With the approval of the adoption of the rules, our office has closed this file and is returning the rule record to you so that your agency can maintain the official rulemaking record in this matter as required by Minn. Stat. § 14.365.  Our office will file four copies of the adopted rules with the Secretary of State, who will forward one copy to the Revisor of Statutes and one copy to the Governor.  You will then receive from the Revisor’s Office three copies of the Notice of Adoption of your rules.

 

Your next step is to arrange for publication of the Notice of Adoption in the State Register.  You should submit two copies of the Notice of Adoption that you receive from the Revisor’s Office to the State Register for publication.  A permanent rule without a hearing does not become effective until five working days after a Notice of Adoption is published in the State Register in accordance with Minn. Stat. § 14.27.

 

                                                            Sincerely,

 

 

 

 

                                                            ERIC LIPMAN

                                                            Administrative Law Judge

                                                            612/341-7609

 

 

cc:      Office of the Attorney General

Legislative Coordinating Commission

Revisor of Statutes

           Office of the Governor

 

 

 

 

 



[1]  See, Minnesota Statutes § 14.001 (1), (2), (4) and (5) (2006). 

[2]  See, Minnesota Statutes § 14.001 (2006). 
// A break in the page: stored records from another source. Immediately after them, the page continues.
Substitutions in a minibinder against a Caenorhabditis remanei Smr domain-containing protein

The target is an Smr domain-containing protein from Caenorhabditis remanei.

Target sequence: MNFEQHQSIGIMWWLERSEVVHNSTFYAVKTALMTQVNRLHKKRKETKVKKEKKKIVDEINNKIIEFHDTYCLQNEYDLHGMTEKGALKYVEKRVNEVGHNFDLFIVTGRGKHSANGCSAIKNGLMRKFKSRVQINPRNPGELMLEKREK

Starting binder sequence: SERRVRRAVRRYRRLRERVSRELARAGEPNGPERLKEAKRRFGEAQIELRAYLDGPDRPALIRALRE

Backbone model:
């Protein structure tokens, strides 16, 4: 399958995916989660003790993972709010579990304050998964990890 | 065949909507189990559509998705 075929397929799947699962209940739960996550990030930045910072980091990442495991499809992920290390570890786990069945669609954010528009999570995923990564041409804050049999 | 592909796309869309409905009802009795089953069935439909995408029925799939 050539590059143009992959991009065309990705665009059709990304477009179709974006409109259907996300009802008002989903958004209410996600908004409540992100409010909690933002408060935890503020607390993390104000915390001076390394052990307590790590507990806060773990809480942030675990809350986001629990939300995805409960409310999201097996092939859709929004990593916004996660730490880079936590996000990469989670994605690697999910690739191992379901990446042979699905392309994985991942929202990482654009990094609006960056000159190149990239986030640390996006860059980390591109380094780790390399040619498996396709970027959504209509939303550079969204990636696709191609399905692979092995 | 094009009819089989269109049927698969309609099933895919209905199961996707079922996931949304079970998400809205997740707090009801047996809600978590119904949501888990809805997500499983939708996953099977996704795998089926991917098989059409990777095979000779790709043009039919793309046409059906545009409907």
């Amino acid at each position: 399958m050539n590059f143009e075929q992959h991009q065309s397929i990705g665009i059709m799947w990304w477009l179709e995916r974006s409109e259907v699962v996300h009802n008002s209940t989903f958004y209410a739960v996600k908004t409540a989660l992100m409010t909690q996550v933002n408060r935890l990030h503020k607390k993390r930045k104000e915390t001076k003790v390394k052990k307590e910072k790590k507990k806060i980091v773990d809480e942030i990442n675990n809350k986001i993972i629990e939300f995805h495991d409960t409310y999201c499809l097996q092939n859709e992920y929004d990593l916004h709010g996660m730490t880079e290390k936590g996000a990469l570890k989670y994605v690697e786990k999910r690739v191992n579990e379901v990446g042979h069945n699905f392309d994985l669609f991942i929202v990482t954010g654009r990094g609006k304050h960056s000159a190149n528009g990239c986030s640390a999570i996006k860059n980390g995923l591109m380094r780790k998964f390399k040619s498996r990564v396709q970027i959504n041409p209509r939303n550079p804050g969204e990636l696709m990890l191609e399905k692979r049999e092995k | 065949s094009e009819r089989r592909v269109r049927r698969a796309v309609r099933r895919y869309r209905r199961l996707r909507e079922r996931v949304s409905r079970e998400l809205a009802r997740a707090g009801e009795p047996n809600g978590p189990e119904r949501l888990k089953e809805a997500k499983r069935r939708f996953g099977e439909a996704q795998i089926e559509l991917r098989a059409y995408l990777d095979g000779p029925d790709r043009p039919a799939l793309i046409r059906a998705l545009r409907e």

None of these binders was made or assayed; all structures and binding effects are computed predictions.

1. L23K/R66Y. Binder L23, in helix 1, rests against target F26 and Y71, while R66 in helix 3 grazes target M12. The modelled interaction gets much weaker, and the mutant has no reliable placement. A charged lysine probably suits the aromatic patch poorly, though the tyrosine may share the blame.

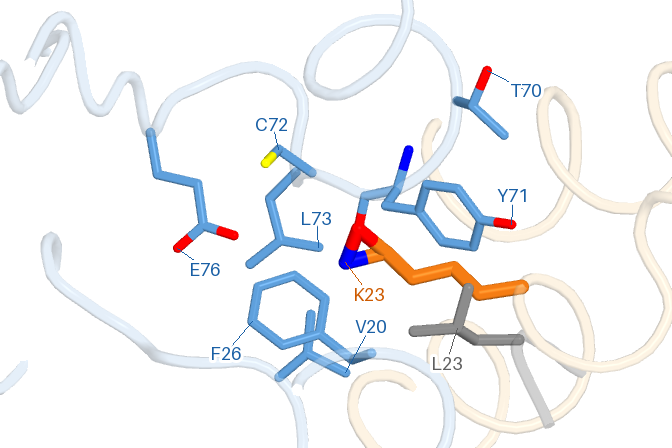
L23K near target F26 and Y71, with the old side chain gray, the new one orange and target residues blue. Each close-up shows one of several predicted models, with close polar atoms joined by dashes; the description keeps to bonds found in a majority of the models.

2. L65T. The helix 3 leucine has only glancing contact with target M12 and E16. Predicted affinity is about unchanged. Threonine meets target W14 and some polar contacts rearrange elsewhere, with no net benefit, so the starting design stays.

[3]  See, U. S. Dep’t of Labor v. Kast Metals Corp., 744 F.2d 1145, 1152 n. 11 (5th Cir. 1984) (There is a “widely-shared recognition that administrative agencies need direct lines to the public voice because of their distance from the elective process”); Jewish Community Action, et al. v. Comm’r of Public Safety, 657 N.W.2d 604, 610 (Minn. App. 2003) (“an administrative agency needs public input to remain informed”); accord, U.S. Senate Report on the federal Administrative Procedure Act of 1946, S.Doc. No. 248, 79th Cong., 2d Sess. 19-20 (1946) (“Public participation . . . in the rulemaking process is essential in order to permit administrative agencies to inform themselves, and to afford safeguards to private interest”).